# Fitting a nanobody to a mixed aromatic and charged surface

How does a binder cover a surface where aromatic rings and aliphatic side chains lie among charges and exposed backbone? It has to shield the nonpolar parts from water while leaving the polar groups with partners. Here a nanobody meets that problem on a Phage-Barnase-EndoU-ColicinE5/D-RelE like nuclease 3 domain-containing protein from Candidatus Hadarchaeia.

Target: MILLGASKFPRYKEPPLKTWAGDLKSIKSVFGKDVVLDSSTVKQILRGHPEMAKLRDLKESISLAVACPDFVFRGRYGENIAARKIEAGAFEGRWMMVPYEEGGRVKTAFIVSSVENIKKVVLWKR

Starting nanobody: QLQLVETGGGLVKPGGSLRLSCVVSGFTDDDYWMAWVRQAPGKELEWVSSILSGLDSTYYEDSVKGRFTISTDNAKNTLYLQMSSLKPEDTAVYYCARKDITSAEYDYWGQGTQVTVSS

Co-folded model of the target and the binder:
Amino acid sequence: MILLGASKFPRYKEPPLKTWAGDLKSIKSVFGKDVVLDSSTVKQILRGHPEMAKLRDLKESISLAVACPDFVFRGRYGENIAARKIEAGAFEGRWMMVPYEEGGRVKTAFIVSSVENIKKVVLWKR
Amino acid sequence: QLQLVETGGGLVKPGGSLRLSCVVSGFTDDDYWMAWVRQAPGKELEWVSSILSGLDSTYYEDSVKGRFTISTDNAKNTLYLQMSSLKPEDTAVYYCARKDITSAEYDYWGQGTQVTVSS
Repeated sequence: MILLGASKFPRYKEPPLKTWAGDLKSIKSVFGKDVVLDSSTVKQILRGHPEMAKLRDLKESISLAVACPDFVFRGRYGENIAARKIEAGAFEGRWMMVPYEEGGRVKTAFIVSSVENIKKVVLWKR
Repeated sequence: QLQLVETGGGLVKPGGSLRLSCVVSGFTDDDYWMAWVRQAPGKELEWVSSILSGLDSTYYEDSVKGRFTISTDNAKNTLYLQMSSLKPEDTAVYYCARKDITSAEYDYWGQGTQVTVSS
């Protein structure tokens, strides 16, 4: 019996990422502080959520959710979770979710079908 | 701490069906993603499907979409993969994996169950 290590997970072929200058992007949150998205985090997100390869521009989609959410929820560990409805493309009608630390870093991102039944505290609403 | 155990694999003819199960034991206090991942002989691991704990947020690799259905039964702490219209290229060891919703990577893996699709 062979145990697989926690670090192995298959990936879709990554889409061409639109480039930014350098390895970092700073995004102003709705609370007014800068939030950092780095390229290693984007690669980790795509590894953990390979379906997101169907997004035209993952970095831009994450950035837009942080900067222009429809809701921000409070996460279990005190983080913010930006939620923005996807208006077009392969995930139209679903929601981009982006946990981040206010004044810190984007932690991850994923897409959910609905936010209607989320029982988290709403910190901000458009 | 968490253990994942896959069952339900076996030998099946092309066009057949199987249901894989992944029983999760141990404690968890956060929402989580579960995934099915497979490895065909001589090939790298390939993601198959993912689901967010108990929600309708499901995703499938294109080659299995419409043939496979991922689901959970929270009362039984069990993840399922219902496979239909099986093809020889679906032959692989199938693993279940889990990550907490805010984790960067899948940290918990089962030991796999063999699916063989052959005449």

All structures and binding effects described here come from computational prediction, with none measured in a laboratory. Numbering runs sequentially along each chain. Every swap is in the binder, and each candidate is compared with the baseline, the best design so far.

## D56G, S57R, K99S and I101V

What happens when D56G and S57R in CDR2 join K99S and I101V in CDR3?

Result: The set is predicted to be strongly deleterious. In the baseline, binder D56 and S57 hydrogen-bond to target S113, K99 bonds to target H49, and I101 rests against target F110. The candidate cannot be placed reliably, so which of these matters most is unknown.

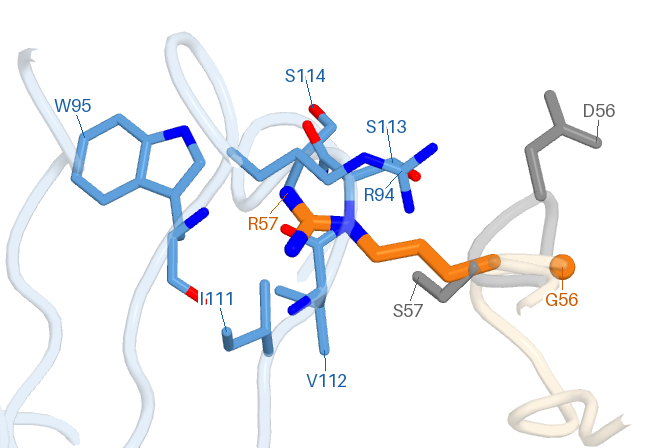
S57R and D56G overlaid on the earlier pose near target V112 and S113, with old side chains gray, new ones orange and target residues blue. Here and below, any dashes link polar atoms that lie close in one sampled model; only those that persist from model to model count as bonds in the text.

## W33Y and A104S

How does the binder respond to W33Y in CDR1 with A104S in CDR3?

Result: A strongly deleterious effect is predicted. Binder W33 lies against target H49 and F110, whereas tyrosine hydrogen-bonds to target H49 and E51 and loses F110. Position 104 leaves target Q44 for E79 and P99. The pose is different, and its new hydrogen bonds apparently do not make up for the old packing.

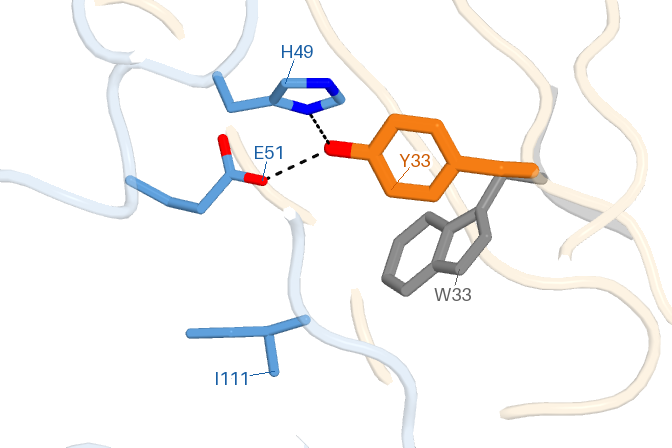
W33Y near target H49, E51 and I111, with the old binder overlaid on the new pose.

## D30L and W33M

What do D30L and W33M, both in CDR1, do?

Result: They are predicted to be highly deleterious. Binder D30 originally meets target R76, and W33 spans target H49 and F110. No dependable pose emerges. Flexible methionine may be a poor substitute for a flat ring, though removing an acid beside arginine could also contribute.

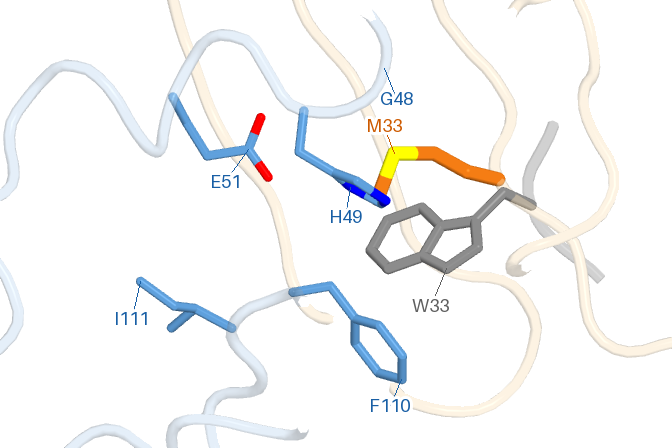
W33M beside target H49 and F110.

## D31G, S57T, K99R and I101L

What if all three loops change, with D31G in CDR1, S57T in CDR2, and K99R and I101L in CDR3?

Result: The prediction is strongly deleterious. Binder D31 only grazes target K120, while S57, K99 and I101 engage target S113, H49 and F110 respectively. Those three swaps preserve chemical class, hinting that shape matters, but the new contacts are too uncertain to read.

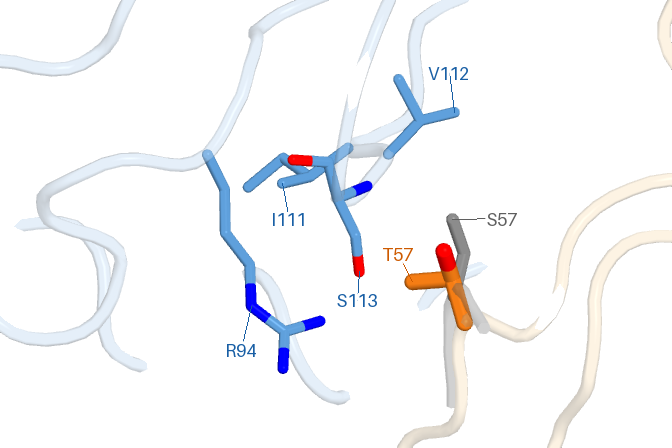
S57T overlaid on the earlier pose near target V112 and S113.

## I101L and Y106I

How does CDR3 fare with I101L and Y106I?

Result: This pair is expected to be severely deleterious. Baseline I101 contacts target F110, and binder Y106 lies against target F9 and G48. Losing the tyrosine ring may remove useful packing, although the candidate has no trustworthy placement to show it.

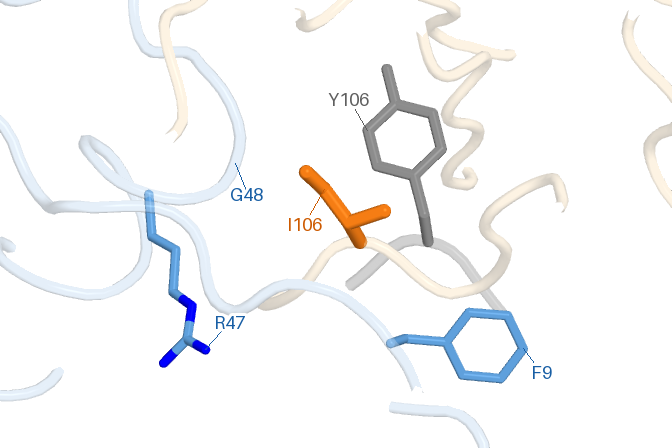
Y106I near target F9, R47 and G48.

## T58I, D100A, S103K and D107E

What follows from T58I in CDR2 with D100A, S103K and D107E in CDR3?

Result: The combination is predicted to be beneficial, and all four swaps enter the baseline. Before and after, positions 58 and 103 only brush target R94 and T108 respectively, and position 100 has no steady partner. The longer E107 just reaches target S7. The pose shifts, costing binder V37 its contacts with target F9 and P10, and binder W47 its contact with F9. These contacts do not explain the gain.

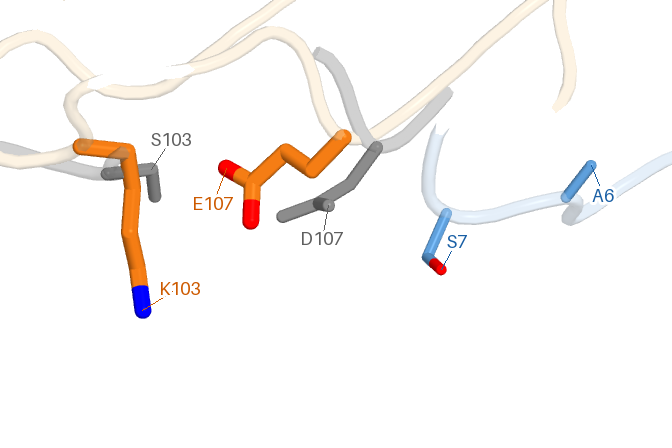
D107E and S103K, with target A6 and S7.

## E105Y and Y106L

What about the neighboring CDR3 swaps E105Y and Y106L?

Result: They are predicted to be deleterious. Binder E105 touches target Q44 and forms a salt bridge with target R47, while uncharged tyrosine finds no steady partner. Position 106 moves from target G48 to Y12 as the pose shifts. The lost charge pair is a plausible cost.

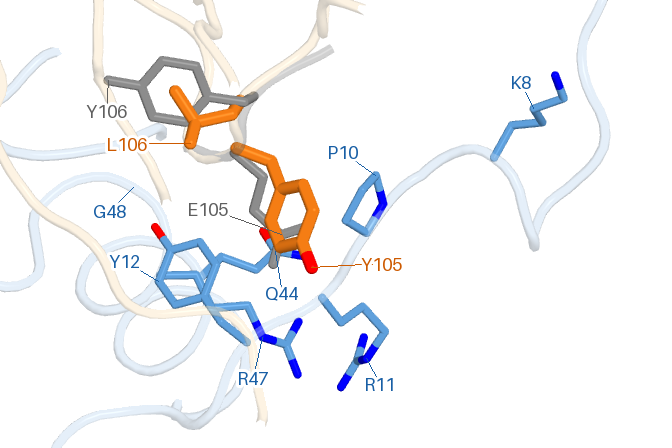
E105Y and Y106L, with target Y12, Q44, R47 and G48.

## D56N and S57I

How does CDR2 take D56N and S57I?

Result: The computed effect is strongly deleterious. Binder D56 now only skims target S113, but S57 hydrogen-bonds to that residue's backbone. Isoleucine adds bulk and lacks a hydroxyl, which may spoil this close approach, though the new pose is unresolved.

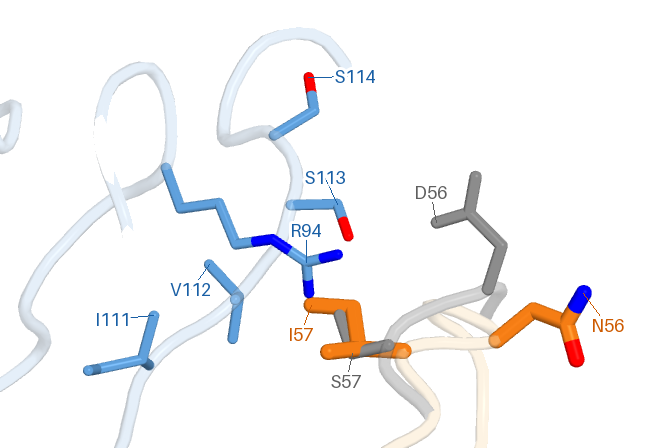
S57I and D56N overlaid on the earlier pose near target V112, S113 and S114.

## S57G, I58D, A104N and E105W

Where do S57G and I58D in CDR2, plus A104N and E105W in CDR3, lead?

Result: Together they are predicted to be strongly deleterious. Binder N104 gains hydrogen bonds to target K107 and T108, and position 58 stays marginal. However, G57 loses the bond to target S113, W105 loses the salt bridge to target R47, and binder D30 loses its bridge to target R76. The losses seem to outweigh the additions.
---
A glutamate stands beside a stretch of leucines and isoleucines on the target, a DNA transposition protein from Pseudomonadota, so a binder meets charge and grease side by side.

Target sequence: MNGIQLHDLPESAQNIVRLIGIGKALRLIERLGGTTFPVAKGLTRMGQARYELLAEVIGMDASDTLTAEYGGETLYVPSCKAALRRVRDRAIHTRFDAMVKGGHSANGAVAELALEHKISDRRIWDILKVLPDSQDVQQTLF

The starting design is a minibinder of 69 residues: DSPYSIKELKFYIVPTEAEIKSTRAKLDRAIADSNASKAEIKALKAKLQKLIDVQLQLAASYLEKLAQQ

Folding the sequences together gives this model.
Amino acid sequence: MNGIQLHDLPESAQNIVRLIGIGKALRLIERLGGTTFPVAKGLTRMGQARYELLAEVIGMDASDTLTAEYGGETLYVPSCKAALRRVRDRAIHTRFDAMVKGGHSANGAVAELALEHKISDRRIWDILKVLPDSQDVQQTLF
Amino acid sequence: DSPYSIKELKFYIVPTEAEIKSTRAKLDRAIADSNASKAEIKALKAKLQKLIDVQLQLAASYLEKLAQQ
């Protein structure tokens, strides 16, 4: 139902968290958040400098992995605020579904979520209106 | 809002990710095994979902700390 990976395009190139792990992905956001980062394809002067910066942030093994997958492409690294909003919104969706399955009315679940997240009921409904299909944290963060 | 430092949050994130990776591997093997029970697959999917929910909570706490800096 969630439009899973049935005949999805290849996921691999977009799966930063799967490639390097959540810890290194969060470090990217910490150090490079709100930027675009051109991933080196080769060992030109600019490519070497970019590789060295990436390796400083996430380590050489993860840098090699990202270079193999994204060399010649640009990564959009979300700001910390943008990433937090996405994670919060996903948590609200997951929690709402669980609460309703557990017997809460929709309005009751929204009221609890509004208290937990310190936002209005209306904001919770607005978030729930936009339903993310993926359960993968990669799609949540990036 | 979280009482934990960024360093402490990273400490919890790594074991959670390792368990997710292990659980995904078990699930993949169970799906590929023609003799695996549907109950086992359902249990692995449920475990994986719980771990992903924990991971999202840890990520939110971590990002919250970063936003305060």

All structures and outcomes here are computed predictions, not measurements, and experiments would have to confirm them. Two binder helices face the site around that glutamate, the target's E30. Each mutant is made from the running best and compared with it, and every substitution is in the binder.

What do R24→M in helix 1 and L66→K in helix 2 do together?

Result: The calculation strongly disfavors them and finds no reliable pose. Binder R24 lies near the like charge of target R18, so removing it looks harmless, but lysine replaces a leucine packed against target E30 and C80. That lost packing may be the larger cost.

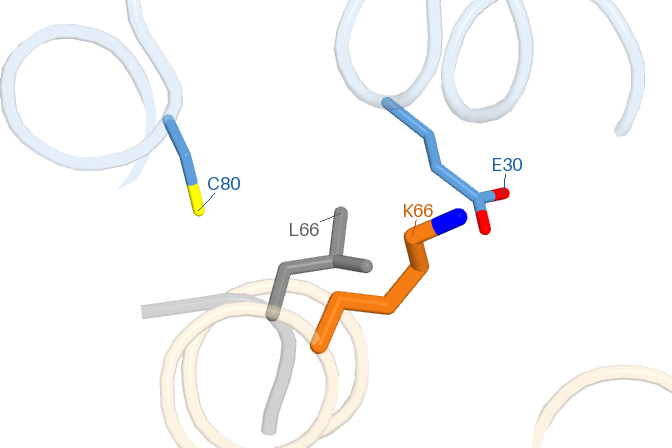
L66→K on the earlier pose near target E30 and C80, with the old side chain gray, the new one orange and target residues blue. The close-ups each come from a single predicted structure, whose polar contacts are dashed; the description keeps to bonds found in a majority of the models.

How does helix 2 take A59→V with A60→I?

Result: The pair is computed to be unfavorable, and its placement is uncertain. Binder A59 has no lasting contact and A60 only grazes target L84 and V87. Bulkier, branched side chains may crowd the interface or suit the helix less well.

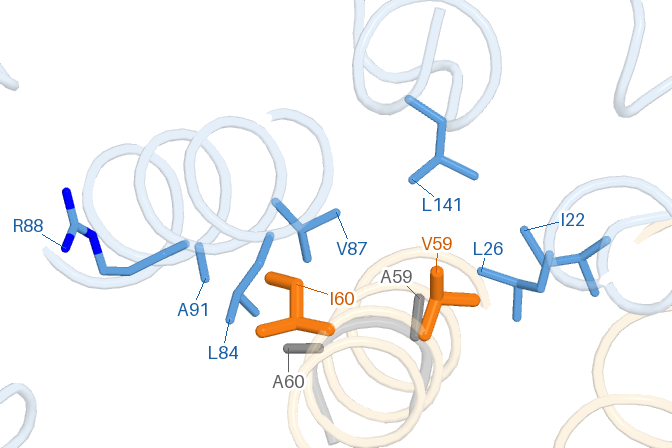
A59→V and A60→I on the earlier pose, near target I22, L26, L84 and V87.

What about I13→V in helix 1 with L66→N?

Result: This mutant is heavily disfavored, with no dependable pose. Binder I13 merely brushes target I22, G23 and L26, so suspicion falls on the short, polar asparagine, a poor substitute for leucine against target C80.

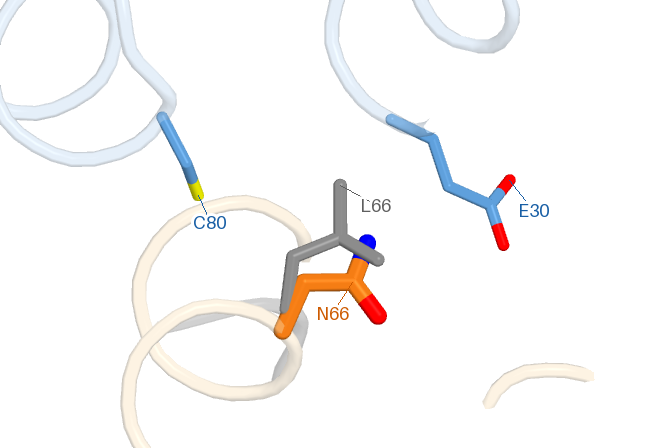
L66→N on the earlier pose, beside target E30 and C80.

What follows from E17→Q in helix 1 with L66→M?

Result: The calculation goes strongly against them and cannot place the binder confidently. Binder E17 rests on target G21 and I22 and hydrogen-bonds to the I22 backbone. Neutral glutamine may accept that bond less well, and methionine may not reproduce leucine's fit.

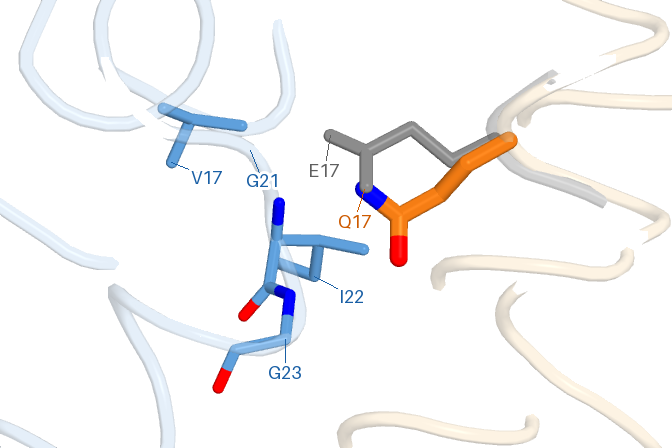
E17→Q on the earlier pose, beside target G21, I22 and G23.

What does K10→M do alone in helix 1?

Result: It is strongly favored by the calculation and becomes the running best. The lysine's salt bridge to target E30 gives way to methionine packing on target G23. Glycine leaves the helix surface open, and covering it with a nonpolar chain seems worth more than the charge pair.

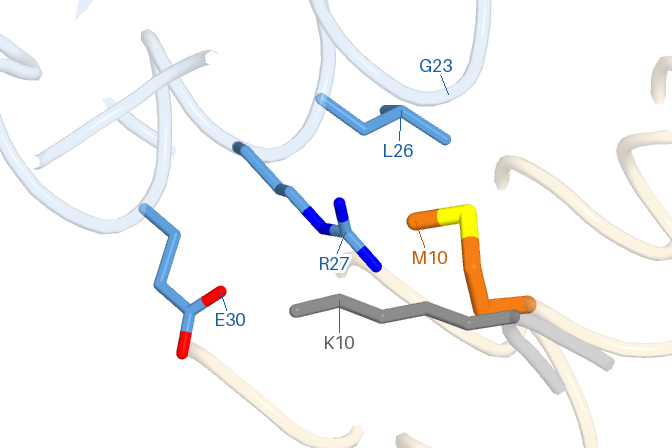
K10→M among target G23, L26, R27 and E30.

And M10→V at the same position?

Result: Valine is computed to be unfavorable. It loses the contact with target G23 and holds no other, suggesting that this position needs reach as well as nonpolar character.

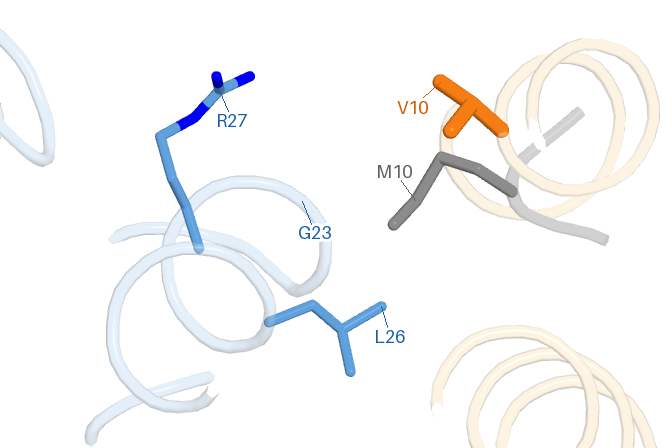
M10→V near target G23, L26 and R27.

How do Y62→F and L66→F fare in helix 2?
...
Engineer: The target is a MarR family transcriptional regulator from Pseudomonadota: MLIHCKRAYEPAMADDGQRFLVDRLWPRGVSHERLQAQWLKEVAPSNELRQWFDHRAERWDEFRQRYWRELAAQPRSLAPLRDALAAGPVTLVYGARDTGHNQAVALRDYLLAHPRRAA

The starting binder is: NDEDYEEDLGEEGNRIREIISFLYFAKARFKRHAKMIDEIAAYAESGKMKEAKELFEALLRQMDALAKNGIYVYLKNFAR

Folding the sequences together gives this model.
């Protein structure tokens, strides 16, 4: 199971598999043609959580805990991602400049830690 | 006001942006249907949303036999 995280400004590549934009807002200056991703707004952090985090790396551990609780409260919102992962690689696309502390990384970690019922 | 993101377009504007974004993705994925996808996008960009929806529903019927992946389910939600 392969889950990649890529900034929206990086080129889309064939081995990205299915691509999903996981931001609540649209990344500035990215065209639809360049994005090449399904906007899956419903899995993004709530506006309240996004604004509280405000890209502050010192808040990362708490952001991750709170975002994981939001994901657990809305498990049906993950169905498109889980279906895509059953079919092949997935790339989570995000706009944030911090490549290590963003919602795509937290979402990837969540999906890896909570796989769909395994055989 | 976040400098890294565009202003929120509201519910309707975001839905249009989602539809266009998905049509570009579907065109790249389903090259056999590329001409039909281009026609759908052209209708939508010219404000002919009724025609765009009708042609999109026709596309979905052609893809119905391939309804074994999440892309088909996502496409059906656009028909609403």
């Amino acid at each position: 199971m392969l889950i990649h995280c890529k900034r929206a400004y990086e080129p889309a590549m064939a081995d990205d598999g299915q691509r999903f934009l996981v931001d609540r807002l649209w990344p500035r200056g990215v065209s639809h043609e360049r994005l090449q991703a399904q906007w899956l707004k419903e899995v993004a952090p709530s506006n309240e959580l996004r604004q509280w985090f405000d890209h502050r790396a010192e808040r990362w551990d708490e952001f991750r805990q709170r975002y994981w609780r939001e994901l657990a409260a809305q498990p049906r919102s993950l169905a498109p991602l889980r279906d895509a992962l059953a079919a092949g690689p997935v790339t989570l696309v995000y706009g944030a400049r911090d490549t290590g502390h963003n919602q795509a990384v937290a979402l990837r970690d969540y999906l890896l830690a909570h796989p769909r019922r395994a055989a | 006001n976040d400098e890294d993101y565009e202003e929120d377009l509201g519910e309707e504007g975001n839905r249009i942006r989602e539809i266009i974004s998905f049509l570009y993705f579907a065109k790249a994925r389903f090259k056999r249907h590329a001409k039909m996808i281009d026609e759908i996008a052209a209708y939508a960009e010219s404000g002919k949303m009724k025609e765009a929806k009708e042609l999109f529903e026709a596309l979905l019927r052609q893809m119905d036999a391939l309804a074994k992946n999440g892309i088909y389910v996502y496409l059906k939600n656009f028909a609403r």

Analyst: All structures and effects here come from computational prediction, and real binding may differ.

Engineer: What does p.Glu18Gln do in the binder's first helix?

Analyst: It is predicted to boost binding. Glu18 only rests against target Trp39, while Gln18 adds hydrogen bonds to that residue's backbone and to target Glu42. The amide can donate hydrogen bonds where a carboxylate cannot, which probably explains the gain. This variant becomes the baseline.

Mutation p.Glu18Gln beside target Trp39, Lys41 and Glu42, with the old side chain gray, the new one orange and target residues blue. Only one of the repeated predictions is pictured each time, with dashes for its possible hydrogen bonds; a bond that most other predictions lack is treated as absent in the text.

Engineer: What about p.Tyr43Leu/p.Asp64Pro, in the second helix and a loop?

=== About this task ===
Your reply should hold all the lines from the listing above in which "fare" appears.

=== Output below ===
How does CDR3 fare with I101L and Y106I?
How do Y62→F and L66→F fare in helix 2?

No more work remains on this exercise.